晉王一直覺得秦王有勇無謀,才會與其敷衍周旋,殊不知曆來輕敵者下場都不會好。
“奕知錯了。”晉王的臉漲紅,抱拳道。
武定侯知道女婿就算再仰仗自己,也是皇子,是親王,面子總要留一些,遂擺了擺手道:“罷,此事老夫會解決,還望殿下以後謹慎行事。”
晉王匆匆離開這裡。
等出了這道門,他眼中才閃過一絲怨恨之色,不過這絲怨恨之色一閃即逝,晉王還是那個溫雅随和的晉王。
晉王回到住處,正巧碰見晉王妃。
晉王妃冷笑道:“殿下,這又是從哪兒回來?”她一大早就知道昨晚晉王歇在那白側妃處,又怎會給其好臉。
晉王若無其事道:“嶽丈新得了個孤本,本王剛從他那回來。”
晉王妃沒料到晉王會如此說,愣了一下。
“王妃若是無事,本王先去書房。”
說着,晉王就拿着手裡的孤本往書房趕去,看那樣子真急着翻閱那孤本。不過晉王素來喜好舞文弄墨,世人皆知,倒也不突兀。
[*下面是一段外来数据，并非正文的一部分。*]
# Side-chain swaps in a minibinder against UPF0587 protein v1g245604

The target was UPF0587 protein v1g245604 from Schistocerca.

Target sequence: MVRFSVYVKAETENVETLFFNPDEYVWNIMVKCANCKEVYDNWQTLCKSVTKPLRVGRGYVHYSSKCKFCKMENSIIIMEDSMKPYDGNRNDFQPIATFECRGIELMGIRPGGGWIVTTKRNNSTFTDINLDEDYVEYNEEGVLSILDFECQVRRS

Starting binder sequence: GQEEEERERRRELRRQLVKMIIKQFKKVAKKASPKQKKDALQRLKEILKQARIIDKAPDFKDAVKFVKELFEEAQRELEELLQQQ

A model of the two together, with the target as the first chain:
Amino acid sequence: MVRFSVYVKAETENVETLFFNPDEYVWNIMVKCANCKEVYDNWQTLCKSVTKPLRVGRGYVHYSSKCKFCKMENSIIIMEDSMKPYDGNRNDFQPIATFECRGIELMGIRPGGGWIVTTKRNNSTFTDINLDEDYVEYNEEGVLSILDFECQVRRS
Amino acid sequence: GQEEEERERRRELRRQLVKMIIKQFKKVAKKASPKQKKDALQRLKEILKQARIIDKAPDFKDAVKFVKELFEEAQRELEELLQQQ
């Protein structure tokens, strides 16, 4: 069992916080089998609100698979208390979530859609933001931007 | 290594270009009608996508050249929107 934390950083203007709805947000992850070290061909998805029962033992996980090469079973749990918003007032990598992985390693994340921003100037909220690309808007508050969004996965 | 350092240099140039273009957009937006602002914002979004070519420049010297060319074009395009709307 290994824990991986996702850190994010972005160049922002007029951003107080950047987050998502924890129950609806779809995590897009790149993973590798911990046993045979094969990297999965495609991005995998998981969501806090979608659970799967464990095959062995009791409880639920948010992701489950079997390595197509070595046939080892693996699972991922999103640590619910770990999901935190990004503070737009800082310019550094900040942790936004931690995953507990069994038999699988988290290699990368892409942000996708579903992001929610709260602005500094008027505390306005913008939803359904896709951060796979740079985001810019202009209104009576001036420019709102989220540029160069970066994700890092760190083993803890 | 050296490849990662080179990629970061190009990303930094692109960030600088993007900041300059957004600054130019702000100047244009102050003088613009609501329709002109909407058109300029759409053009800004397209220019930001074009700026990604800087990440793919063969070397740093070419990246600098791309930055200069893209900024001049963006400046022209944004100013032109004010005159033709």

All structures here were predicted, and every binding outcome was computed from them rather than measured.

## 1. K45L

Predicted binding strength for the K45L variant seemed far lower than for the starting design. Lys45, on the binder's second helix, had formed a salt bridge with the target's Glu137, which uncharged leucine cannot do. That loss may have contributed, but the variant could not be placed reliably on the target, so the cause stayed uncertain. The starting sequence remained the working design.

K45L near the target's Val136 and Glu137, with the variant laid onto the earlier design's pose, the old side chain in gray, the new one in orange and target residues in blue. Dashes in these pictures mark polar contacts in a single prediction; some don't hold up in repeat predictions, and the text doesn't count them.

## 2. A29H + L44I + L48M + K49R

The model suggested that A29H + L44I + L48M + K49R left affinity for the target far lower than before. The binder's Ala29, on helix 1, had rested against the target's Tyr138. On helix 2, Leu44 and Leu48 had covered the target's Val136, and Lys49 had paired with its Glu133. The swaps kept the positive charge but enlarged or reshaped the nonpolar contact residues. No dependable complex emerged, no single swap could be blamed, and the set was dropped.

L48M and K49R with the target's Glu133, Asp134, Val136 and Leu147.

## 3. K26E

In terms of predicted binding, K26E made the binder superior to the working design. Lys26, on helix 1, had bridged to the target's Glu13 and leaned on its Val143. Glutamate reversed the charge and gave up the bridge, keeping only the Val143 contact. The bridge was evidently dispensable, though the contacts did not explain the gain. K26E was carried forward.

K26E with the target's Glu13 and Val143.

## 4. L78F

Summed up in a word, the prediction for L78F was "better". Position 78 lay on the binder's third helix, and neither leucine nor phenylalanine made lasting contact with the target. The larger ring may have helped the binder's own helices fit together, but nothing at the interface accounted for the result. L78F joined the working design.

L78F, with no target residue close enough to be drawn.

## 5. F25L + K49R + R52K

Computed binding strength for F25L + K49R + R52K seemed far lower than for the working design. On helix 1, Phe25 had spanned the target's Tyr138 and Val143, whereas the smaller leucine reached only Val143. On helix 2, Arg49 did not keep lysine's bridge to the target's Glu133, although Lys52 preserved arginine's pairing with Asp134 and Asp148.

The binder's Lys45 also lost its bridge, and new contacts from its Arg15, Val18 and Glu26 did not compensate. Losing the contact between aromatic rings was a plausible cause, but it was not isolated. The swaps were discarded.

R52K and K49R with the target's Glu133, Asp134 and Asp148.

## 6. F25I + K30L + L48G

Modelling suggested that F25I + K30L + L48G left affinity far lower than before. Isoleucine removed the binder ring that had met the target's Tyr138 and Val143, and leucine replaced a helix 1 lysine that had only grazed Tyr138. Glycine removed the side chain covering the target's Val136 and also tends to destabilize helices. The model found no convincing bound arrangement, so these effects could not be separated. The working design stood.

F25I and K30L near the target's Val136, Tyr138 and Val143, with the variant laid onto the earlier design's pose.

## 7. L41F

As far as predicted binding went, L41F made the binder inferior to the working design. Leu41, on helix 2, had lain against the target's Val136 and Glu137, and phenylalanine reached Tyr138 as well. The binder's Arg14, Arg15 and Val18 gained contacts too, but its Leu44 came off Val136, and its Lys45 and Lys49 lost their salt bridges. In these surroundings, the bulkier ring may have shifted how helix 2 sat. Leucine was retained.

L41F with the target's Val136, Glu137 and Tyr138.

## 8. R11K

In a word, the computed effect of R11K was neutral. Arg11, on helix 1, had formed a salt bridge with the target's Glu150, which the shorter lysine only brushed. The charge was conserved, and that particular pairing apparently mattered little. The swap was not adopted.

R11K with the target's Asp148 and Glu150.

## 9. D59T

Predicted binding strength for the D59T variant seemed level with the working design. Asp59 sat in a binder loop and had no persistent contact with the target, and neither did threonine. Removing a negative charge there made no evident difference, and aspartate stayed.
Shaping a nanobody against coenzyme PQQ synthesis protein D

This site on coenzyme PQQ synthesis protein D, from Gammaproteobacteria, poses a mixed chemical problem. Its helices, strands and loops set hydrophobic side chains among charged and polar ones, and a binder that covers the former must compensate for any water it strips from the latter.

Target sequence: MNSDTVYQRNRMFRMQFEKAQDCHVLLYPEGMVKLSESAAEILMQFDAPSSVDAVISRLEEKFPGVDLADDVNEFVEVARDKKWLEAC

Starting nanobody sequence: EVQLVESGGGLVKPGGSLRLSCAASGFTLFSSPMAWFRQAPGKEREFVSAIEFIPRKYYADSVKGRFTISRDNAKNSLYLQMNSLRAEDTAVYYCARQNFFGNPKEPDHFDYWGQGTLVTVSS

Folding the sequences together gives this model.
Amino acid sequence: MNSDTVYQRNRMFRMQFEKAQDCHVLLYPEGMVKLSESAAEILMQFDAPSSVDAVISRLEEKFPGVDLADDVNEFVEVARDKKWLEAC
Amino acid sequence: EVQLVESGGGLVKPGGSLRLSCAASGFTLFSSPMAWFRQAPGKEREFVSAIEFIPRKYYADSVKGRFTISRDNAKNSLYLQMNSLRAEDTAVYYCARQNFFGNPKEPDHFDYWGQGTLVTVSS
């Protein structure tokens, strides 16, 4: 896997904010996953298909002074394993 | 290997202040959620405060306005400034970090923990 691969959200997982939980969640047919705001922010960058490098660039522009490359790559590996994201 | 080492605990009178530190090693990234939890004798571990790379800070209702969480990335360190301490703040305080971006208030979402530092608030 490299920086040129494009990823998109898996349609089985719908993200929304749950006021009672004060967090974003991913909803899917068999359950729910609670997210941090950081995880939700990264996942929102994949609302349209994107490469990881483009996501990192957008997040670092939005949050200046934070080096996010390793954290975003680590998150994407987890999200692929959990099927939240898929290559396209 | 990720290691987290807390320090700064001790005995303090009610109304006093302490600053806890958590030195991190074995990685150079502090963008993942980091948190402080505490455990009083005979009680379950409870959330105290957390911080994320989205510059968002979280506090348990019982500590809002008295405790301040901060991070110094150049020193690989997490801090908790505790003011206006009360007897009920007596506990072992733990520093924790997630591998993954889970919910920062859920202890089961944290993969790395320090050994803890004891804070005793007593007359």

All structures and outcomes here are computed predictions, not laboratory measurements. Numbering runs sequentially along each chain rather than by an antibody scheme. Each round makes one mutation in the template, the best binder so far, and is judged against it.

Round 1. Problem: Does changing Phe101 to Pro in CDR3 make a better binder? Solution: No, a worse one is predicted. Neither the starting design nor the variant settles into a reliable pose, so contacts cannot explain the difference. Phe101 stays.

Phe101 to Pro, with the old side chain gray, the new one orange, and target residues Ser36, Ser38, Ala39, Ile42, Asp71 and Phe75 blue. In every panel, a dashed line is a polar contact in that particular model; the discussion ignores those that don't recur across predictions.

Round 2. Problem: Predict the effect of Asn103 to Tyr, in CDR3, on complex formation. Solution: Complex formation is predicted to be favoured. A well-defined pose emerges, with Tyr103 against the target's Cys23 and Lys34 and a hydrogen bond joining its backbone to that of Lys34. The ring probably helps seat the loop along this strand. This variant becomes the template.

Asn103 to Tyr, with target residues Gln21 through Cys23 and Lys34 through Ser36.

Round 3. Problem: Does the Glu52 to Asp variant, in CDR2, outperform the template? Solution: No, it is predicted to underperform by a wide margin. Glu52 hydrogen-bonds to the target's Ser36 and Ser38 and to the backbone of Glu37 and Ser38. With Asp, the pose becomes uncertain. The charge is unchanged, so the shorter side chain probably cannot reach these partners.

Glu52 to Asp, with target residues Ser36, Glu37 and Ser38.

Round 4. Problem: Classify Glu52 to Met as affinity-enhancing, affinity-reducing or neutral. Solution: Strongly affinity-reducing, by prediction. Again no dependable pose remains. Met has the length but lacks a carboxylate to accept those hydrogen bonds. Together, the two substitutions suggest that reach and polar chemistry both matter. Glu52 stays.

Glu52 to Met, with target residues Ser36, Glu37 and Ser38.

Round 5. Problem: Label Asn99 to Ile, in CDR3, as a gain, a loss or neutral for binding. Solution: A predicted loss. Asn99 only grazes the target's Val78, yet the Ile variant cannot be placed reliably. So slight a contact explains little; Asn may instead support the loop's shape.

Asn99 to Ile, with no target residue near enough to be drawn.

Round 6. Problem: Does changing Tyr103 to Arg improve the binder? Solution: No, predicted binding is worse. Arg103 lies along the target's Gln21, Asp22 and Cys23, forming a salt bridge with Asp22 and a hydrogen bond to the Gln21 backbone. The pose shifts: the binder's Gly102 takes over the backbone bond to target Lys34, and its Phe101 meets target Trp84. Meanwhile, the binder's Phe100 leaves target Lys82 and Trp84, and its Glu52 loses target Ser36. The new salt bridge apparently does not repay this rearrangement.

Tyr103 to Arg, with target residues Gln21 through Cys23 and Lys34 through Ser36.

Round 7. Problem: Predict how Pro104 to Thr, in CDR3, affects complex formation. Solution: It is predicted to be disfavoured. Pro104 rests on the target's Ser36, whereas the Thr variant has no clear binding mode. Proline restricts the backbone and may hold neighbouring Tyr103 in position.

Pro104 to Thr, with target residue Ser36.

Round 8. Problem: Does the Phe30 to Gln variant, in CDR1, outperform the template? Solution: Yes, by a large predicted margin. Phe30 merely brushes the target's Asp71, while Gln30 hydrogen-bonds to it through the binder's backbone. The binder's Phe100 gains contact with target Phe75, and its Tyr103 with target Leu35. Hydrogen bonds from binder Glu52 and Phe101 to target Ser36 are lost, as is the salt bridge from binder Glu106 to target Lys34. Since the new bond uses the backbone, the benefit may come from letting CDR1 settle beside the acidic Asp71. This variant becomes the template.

等晉王走後,晉王妃的奶娘鮑氏歎了口氣道:“王妃,您又何必對殿下疾言厲色,殿下素來愛重王妃,去兩個側妃那,也是礙于子嗣和聖命難為,王妃向來和殿下恩愛,可千萬莫把人推給了别人。”
晉王妃明豔的臉上露出了幾分外人瞧不到的苦澀,道:“我的丈夫我知曉,若不是他要仰仗我範家,何至于忍我怕我,若有一日我範家失勢,他恐怕第一個就要與我翻臉。”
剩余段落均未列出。